- **Task item**: Restate word for word the lines in the listing below, starting at the line containing "Y48H, with no" and ending at the line containing "Next came M16I/D56E.", both included; leave out the rest.

= = = = = = =

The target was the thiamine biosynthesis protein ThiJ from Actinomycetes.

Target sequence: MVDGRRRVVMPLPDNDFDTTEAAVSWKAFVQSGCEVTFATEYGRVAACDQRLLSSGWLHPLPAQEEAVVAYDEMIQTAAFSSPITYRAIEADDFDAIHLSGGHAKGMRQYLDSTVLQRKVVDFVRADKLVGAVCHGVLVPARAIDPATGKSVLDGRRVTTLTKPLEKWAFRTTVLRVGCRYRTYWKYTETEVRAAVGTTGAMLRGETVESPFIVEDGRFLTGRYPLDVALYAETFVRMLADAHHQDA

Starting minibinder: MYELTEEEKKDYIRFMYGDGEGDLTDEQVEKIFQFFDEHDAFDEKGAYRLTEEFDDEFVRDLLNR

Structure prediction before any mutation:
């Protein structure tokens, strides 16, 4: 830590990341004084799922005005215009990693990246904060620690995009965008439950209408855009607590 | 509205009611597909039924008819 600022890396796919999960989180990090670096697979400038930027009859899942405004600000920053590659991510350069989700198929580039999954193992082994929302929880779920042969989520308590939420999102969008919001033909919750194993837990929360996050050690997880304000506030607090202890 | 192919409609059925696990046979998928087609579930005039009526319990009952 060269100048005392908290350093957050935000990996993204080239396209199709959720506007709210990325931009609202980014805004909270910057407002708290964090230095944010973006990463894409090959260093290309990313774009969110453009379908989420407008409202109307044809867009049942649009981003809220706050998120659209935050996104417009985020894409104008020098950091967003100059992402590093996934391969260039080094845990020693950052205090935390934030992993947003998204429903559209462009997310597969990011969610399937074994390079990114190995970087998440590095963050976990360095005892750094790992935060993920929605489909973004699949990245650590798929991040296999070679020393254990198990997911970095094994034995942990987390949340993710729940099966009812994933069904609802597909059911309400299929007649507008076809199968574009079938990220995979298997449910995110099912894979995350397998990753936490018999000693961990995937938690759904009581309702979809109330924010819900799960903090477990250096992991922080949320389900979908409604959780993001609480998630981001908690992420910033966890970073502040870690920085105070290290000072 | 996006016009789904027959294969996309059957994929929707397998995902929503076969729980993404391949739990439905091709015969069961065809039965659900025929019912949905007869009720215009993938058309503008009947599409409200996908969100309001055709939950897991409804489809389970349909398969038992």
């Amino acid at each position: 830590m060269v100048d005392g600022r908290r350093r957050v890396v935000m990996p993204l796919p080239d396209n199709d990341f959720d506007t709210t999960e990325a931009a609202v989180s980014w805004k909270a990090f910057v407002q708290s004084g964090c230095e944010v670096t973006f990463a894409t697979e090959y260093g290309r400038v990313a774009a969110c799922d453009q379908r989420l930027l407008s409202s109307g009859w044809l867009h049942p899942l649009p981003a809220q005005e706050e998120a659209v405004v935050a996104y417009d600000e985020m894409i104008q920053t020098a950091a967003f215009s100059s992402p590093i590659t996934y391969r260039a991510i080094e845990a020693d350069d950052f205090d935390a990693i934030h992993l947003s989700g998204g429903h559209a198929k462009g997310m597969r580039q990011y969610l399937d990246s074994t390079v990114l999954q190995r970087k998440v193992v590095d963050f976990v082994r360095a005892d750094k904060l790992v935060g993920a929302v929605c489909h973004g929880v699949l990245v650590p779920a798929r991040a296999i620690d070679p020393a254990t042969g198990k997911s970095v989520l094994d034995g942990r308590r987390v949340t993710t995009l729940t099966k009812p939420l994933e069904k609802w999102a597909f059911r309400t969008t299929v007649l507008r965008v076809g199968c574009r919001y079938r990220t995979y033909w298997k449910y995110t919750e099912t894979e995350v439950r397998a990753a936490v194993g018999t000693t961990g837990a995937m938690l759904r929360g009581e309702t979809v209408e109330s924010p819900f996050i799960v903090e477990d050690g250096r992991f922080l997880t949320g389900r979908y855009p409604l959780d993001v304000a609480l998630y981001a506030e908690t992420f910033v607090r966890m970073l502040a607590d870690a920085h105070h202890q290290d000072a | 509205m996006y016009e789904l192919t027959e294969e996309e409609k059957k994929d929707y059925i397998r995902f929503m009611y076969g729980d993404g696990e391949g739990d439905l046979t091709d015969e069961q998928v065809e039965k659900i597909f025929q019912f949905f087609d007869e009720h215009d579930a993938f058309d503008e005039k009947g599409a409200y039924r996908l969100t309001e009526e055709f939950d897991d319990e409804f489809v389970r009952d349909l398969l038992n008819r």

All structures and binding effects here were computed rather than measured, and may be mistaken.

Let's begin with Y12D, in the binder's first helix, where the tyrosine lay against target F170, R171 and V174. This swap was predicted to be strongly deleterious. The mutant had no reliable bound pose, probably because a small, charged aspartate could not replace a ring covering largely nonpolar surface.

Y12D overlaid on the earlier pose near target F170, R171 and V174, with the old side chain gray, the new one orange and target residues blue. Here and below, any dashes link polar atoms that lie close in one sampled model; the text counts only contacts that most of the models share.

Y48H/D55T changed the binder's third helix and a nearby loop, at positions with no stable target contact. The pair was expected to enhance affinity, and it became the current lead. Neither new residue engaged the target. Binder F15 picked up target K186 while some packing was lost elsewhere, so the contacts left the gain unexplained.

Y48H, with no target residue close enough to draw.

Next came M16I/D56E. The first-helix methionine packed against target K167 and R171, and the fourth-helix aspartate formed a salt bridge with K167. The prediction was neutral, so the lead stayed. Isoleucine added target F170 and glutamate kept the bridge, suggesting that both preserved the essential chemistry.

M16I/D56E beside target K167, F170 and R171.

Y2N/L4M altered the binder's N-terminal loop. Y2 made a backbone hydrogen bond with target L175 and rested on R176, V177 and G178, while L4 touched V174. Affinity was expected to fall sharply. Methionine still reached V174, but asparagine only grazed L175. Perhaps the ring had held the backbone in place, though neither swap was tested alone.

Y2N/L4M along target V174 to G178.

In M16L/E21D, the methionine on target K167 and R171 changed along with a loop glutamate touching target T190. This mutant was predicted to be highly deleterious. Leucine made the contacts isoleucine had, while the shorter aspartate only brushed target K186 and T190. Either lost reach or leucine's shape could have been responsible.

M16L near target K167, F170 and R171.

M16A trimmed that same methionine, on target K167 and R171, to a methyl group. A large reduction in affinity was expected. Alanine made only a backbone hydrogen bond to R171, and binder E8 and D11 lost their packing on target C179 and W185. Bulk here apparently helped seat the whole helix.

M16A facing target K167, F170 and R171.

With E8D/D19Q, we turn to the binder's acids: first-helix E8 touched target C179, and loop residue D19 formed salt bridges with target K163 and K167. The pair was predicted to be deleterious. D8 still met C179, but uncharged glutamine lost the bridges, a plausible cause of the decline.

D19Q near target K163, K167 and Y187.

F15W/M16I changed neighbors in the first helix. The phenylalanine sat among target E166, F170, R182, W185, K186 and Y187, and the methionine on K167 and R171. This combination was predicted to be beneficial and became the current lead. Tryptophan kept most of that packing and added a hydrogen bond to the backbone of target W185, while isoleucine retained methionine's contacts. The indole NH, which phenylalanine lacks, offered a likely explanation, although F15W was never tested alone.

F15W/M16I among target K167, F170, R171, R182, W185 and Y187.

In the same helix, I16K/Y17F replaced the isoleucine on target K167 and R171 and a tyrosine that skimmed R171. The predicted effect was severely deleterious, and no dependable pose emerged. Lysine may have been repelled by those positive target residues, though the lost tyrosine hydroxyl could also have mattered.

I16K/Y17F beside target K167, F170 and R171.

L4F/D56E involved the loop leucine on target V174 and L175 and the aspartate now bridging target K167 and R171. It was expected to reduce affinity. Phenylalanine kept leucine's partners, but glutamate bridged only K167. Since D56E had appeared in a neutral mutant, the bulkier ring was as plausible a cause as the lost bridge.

= = = = = = =

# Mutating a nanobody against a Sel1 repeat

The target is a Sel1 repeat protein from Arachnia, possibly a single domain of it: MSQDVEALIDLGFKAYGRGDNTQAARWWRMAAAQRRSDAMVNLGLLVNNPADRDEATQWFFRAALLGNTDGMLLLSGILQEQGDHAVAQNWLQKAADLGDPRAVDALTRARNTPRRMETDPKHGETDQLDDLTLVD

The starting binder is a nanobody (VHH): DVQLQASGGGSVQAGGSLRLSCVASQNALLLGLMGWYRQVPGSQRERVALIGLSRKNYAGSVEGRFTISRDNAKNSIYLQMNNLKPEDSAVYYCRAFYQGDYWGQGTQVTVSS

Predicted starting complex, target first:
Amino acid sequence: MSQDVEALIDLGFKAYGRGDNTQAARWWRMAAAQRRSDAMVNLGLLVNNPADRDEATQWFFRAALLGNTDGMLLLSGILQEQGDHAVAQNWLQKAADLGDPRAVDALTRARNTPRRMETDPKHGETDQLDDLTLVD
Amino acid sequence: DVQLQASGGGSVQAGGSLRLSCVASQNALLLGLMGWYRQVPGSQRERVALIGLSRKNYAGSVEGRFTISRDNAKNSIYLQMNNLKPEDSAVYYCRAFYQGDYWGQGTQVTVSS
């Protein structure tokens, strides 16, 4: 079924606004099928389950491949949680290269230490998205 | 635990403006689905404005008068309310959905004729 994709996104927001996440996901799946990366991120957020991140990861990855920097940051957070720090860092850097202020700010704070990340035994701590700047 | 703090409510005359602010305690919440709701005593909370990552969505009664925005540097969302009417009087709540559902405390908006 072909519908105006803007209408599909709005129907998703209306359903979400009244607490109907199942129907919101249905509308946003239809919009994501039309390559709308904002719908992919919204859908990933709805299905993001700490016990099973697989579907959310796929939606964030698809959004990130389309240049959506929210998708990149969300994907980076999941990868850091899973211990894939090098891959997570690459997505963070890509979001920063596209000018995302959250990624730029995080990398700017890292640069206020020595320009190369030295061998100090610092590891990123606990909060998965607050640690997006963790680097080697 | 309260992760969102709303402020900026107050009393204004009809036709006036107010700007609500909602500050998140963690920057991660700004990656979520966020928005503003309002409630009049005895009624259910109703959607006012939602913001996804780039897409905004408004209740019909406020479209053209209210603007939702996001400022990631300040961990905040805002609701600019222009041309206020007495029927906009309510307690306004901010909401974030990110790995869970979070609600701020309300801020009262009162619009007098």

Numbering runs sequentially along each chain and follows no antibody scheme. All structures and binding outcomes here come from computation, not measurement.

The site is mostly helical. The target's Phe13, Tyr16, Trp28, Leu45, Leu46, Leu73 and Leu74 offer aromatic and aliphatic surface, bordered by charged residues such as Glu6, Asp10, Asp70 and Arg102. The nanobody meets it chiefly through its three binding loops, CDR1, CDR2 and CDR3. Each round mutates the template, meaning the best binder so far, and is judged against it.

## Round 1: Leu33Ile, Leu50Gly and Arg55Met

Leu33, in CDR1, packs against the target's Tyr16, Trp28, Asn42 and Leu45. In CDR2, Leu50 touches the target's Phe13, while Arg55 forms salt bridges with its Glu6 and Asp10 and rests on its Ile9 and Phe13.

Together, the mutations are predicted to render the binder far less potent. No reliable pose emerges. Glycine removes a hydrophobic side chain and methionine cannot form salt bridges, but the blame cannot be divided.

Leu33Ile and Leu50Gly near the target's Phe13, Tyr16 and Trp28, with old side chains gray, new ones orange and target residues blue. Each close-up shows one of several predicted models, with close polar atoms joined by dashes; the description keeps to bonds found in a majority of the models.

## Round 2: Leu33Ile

= = = = = = =

- **Answer to this task**:
Y48H, with no target residue close enough to draw.

Next came M16I/D56E. The first-helix methionine packed against target K167 and R171, and the fourth-helix aspartate formed a salt bridge with K167. The prediction was neutral, so the lead stayed. Isoleucine added target F170 and glutamate kept the bridge, suggesting that both preserved the essential chemistry.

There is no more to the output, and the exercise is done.